Subclavian vessel injuries account for approximately 5% of all vascular injuries. Busy urban trauma centers report admitting between two and four subclavian vascular injuries per year, although some international trauma centers have reported admitting as many as four patients per month. Subclavian artery injury specifically accounts for 1% to 2% of all acute vascular injuries. Although a majority of these injuries are penetrating, up to 25% are related to blunt mechanism of injury. The low incidence of subclavian artery injury is primarily explained by the anatomic location and the protective barrier provided by the clavicle and thoracic cage. In a study combining both prospective and retrospective reviews, Demetriades et al reported that isolated subclavian vein injuries were present in 44% of the patients, isolated subclavian artery involvement in 39%, and combined injuries in approximately 17% of the cases. On the other hand, Lin et al reported that 24 of 54 patients presenting with subclavian artery injuries also sustained associated venous injuries.

The subclavian vessels are relatively well protected by the overlying clavicle and first rib; however, fractures to these and other adjacent osseous structures may lead to serious life-threatening injury. In one of the largest series published, Natali reported a total of 10 patients with clavicle fracture-induced injury. The incidence of clavicular fractures and associated subclavian vessel injury is estimated to be less than 1%. Richardson et al identified first rib fracture as a useful indicator of severe upper thoracic trauma. In this study, 55 patients with first rib fractures were evaluated, of which 5.5% sustained associated blunt subclavian artery injuries. A comparable review by Phillips demonstrated similar findings in the presence of displaced first rib fractures, with 9% presenting with associated blunt subclavian artery injuries.

The majority of subclavian vessel injuries in the civilian population result from penetrating trauma. Over the past several decades, there has been a steady rise in firearm-related injuries in the United States as a result of increased civilian use of weaponry. Several published series observed a similarly low incidence of blunt versus relatively high incidence of penetrating injury across the globe. Graham’s largest civilian series reported 93 patients sustaining subclavian artery injuries over a 24-year period. Of these, only two resulted from a nonpenetrating injury. Over a period of 10 years, a retrospective review by Lin identified 54 patients with penetrating subclavian artery injuries, of which 85% resulted from gunshot wounds.
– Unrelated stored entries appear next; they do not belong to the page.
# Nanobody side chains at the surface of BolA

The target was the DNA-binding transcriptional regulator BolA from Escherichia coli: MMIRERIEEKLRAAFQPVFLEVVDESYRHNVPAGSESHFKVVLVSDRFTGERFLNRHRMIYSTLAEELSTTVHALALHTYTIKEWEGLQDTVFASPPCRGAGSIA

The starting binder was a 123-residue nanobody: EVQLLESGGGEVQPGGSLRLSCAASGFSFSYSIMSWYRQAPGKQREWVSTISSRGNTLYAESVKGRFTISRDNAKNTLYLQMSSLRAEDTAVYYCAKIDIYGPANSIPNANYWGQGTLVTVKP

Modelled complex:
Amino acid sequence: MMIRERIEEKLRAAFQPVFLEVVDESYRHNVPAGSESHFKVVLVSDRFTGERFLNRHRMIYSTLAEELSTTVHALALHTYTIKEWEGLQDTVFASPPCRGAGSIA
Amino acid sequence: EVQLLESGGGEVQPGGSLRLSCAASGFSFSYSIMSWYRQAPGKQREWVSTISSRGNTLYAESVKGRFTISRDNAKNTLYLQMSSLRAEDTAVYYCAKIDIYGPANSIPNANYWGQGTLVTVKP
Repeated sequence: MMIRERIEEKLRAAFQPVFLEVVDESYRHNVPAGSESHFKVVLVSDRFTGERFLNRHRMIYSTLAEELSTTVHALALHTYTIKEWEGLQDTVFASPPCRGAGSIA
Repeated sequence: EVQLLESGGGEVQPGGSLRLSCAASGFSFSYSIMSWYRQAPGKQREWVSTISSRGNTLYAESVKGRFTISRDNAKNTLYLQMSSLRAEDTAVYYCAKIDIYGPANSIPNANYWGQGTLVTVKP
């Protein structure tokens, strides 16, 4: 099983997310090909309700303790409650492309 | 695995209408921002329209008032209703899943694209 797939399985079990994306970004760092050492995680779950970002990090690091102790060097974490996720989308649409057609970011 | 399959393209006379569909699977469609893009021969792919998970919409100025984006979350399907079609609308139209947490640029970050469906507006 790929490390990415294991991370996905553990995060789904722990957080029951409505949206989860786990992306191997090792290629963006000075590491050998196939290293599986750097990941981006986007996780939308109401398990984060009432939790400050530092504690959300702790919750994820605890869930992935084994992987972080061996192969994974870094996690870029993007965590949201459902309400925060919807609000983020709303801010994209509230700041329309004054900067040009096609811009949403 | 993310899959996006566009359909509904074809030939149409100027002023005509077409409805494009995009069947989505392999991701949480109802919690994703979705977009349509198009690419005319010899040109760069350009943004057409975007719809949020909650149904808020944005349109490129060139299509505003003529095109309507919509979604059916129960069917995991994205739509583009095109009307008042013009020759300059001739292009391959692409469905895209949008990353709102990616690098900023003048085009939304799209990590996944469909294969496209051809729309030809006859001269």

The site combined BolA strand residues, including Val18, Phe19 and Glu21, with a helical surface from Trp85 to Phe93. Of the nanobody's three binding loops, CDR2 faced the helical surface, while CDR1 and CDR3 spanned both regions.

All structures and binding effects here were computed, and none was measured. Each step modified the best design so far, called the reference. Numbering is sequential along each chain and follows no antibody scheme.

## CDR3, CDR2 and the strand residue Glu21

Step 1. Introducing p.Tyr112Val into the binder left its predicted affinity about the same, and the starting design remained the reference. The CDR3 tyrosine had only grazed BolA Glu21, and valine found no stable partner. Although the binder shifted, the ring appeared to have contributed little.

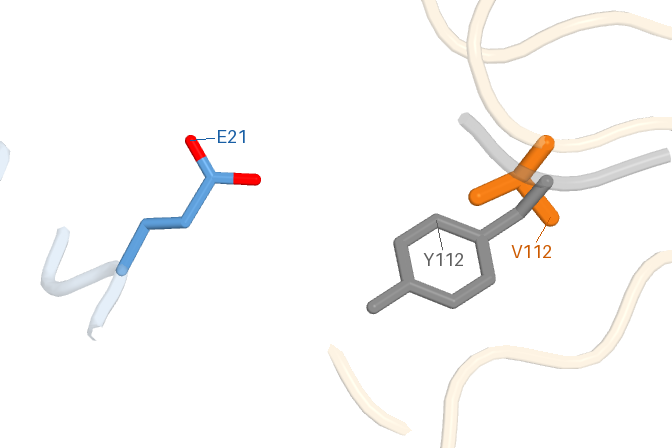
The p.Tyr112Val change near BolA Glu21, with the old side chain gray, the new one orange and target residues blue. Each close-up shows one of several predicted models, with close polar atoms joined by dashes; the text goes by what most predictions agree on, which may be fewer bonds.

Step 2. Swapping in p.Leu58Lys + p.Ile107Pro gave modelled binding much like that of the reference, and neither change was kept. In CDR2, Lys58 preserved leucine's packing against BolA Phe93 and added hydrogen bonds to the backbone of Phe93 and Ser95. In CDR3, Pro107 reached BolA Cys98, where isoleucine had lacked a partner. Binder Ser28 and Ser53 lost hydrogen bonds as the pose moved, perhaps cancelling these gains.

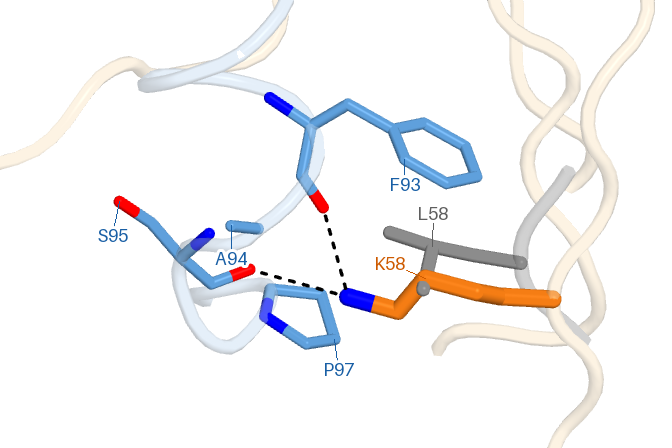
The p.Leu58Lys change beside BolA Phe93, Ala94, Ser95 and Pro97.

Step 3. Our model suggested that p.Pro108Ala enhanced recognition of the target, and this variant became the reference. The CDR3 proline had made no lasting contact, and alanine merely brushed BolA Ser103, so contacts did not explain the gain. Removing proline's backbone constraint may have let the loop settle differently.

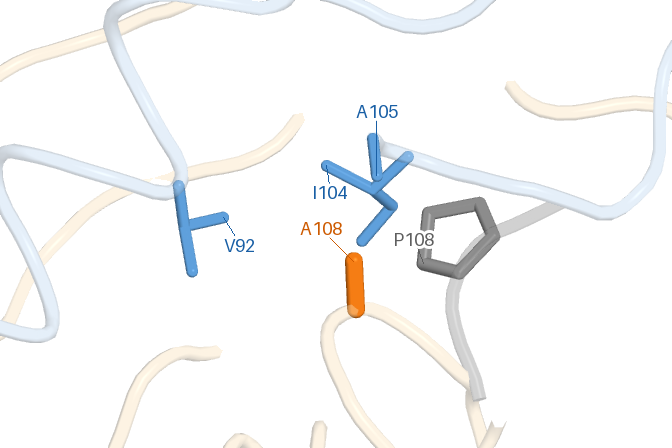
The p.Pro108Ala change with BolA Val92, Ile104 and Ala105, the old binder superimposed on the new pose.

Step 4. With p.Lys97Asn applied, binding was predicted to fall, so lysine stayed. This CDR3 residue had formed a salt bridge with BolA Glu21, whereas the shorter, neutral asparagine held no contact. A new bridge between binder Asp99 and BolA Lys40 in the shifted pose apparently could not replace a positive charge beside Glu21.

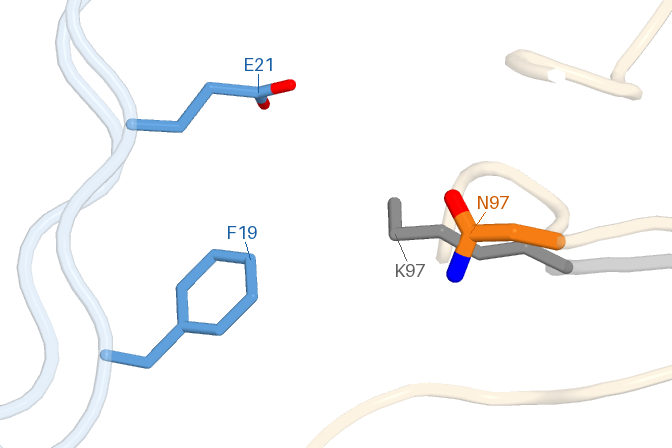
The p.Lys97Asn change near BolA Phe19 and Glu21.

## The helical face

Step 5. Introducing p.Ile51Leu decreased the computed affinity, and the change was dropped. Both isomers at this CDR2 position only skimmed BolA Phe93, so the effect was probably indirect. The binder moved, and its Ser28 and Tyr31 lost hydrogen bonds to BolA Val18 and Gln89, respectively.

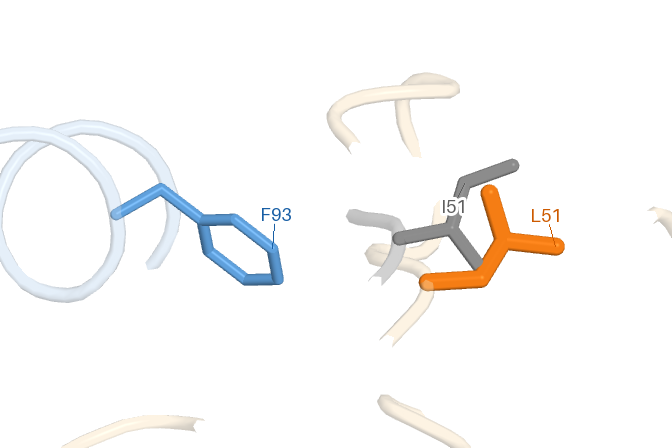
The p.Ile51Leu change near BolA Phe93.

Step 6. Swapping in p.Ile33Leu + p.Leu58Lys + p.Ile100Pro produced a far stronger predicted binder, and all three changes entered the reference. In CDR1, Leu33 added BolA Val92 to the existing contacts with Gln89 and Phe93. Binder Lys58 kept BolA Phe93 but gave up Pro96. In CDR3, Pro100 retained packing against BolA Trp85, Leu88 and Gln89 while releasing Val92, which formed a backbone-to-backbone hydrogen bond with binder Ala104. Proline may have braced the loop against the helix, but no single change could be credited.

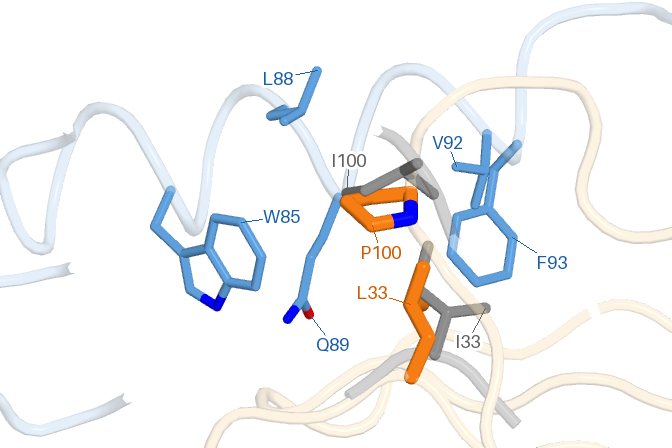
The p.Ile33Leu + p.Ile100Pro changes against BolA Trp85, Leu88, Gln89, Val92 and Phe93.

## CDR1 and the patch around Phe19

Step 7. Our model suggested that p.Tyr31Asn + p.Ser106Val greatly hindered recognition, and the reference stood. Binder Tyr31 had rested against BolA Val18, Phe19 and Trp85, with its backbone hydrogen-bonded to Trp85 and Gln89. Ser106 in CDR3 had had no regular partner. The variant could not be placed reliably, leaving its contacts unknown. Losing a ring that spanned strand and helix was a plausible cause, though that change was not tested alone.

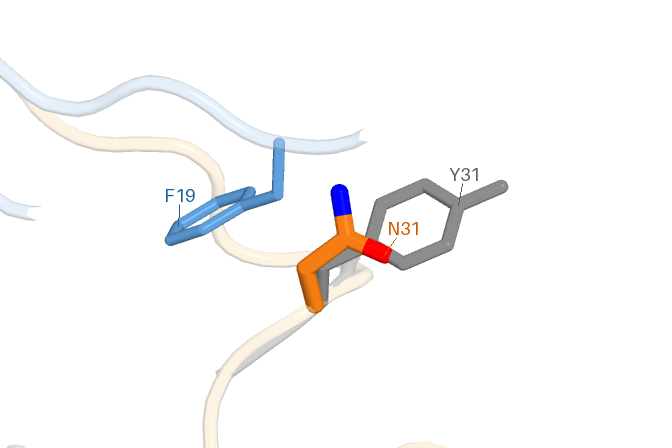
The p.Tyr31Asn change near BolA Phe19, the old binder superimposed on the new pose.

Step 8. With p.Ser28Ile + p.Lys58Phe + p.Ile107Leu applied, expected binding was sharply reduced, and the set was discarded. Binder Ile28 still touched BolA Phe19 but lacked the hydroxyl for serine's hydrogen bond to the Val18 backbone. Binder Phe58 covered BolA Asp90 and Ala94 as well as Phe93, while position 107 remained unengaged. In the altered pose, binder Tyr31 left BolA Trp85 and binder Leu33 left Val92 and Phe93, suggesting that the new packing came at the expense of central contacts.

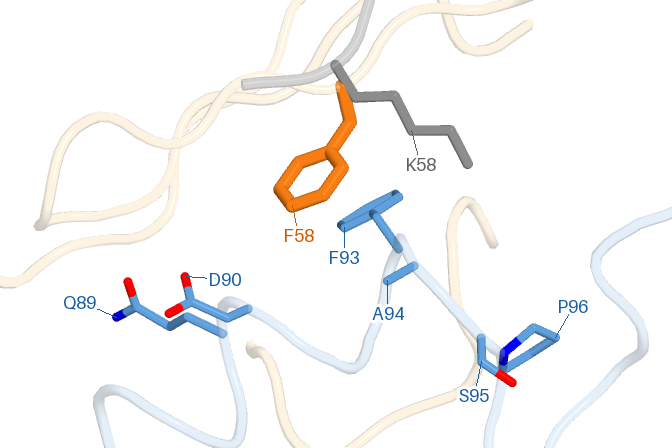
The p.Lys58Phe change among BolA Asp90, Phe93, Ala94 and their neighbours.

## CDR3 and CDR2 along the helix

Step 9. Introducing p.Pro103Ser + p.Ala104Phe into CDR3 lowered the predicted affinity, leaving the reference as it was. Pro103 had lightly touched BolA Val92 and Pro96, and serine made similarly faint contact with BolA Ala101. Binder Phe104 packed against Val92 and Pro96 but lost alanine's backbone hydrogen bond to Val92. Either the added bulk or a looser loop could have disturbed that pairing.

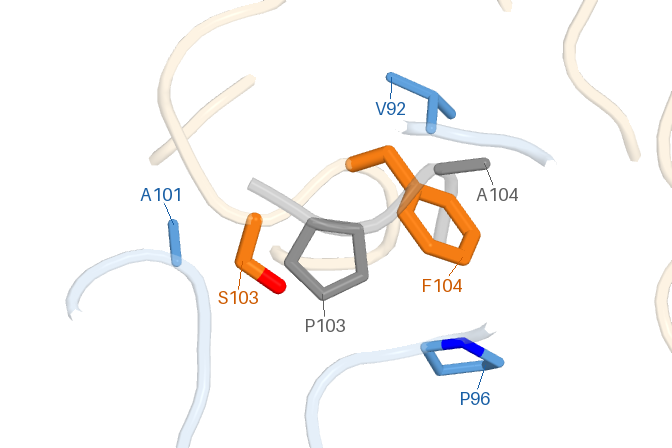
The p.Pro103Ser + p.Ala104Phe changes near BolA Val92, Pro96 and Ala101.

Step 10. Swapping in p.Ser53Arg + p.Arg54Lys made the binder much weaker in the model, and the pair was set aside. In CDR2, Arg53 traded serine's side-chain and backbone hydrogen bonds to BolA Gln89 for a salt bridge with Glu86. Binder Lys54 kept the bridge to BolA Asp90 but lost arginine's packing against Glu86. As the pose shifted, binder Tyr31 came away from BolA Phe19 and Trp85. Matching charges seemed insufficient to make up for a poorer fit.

Conversely, McKinley reported 82% of subclavian artery injuries resulted from stab wounds and 10% from low-velocity gunshot wounds, a trend not appreciated in U.S. regional trauma centers ( Table 2 ).

TABLE 2
Subclavian Artery Injury: Civilian Reports
Cities Year Author Injuries
Louisville 1962 Cook 3
Memphis 1964 Pate and Wilson 12
Rochester 1968 Matloff and Morton 3
Chicago 1969 Amato 14
Houston 1970 Bricker 14
Baltimore 1970 Brawley 11
Durban 1978 Robbs 24
Johannesburg 1987 Demetriades 127
Johannesburg 1994 Degiannis 56
Houston 1999 Cox 56
Los Angeles 1999 Demetriades and Asensio 79
Durban 2000 McKinley 260
Atlanta 2000 Kalakuntla 25
Chicago 2003 Lin 54
Istanbul 2004 Aksoy 12
Houston 2008 Carrick 15

On the other hand, blunt subclavian artery injuries occur far less frequently. Urban trauma centers report approximately that 1% to 3% of all traumatic subclavian artery injuries result from blunt trauma. The relatively low incidence of blunt vascular trauma is due to the subclavian vessel’s protected anatomic location. Both rapid deceleration injury and bony fractures are responsible for blunt injury of this artery. Not uncommonly, however, the injury remains unrecognized secondary to normal physical examination findings. In other cases, patients experience a delay in symptoms after their initial injury, thereby postponing treatment.